Пророчество, так странно вышедшее из коровьего хвоста, которого не было на своем месте, начало сбываться быстро. Братья разделились, и меньшой пошел кутить.
Кто не помнит ряд Гогартовых рисунков, в которых он представляет параллельно жизнь трудолюбивого и лентяя. Трудолюбивый скучает в церкве, ленивый играет в кости; трудолюбивый читает в семействе назидательную книгу, лентяй пьет водку и т. д. Эту параллель с изменением общественного положения представляли наши братья. У Гогарта один из героев начинает воровать и оканчивает виселицей, а другой всю жизнь совсем не веселится и приговаривает своего приятеля к смерти. Воровство hors d'œuvre[115], –не его вина, что ему мать не оставила двух тысяч душ в Калужской губернии, как Елизавета Алексеевна, и полмиллиона денег. Стал ли бы он тогда хлопотать и трудиться, – воровать вовсе не отдохновение, а работа очень неприятная и чрезвычайно опасная.

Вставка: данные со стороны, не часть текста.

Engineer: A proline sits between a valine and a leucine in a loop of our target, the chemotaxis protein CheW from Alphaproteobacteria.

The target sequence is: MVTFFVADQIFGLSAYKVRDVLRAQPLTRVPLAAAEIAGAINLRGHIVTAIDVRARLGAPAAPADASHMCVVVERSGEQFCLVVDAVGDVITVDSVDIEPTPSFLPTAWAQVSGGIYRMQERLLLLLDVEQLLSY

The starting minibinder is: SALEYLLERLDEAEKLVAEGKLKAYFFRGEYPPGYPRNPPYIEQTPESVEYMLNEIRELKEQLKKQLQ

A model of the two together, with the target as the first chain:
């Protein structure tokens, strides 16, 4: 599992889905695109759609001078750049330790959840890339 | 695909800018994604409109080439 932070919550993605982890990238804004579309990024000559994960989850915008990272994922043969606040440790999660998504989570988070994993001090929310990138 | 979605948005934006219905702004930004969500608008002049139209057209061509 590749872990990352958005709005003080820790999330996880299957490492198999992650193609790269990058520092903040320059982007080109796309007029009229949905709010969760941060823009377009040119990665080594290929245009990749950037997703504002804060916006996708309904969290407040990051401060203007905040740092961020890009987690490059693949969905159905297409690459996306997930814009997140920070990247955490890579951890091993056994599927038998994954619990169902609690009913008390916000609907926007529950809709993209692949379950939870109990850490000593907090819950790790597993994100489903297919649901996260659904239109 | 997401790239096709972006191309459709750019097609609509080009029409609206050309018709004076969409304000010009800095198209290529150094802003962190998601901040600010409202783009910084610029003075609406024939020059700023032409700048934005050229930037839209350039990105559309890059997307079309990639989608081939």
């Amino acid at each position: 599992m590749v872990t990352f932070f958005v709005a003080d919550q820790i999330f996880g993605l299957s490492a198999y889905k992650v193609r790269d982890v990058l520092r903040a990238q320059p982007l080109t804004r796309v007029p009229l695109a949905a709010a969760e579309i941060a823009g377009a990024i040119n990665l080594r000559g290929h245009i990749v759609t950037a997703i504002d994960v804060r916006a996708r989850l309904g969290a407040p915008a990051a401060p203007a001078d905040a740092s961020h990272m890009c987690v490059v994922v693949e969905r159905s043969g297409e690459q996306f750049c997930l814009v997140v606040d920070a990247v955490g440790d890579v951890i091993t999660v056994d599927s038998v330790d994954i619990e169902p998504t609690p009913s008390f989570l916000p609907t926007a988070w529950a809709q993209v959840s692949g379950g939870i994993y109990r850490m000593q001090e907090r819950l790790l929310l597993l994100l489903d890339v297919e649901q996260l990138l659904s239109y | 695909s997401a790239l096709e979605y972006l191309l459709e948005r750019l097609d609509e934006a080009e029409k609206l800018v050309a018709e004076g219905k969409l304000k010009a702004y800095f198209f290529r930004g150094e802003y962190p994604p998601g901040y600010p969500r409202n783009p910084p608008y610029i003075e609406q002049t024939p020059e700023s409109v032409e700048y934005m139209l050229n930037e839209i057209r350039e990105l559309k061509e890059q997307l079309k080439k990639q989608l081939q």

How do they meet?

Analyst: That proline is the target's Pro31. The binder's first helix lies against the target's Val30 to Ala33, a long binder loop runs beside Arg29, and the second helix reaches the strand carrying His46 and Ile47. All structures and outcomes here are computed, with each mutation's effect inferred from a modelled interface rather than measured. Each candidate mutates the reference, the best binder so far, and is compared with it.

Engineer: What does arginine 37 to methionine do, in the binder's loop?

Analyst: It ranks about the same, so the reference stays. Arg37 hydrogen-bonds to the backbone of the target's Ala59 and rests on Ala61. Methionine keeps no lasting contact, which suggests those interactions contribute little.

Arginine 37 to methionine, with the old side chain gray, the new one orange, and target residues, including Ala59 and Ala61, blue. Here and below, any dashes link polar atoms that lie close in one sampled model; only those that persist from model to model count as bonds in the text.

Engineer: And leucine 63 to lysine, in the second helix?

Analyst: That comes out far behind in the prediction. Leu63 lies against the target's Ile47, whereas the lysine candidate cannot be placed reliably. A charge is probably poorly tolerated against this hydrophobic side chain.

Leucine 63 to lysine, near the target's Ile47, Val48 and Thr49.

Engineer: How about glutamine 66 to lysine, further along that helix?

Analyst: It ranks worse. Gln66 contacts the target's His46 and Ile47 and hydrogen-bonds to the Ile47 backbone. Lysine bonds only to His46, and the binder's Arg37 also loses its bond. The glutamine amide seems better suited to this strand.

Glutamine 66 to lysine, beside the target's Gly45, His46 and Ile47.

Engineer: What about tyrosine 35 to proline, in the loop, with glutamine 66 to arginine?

Оба брата, разделившись, горячо принялись за дело: один – улучшать свое именье, другой – разорять его; не знаю, прибавил ли Дмитрий Павлович сто рублей своими неусыпными заботами к имуществу; Николай Павлович через десять лет имел больше миллиона долга.
Вскоре после смерти матери, устроив свою сестру, т. е. выдав ее замуж, Дмитрий Павлович уехал в Париж и Лондон – глядеть Европу; а Николай Павлович принялся себя показывать Москве: балы, обеды, спектакли следовали друг за другом; его дом с утра был набит охотниками до хорошего завтрака, знатоками вин, танцующей молодежью, интересными французами, гвардейскими офицерами; вино лилось, музыка гремела; он даже иногда поднимал местные образа первой величины: князя Д. В. Голицына, князя Юсупова. Холостой Дмитрий Павлович между тем, правильно осмотревши Европу и выучившись по-английски, возвращался вооруженный планами девонширских ферм и корнвельского конского завода, в сопровождении английского берейтора и двух огромных, породистых ньюфаундлендских собак с длинной шерстью, с перепонками на лапах и одаренных невероятной глупостью. Морем плыли сеяльные и веяльные машины, необыкновенные плуги и модели всяких агрономических затей.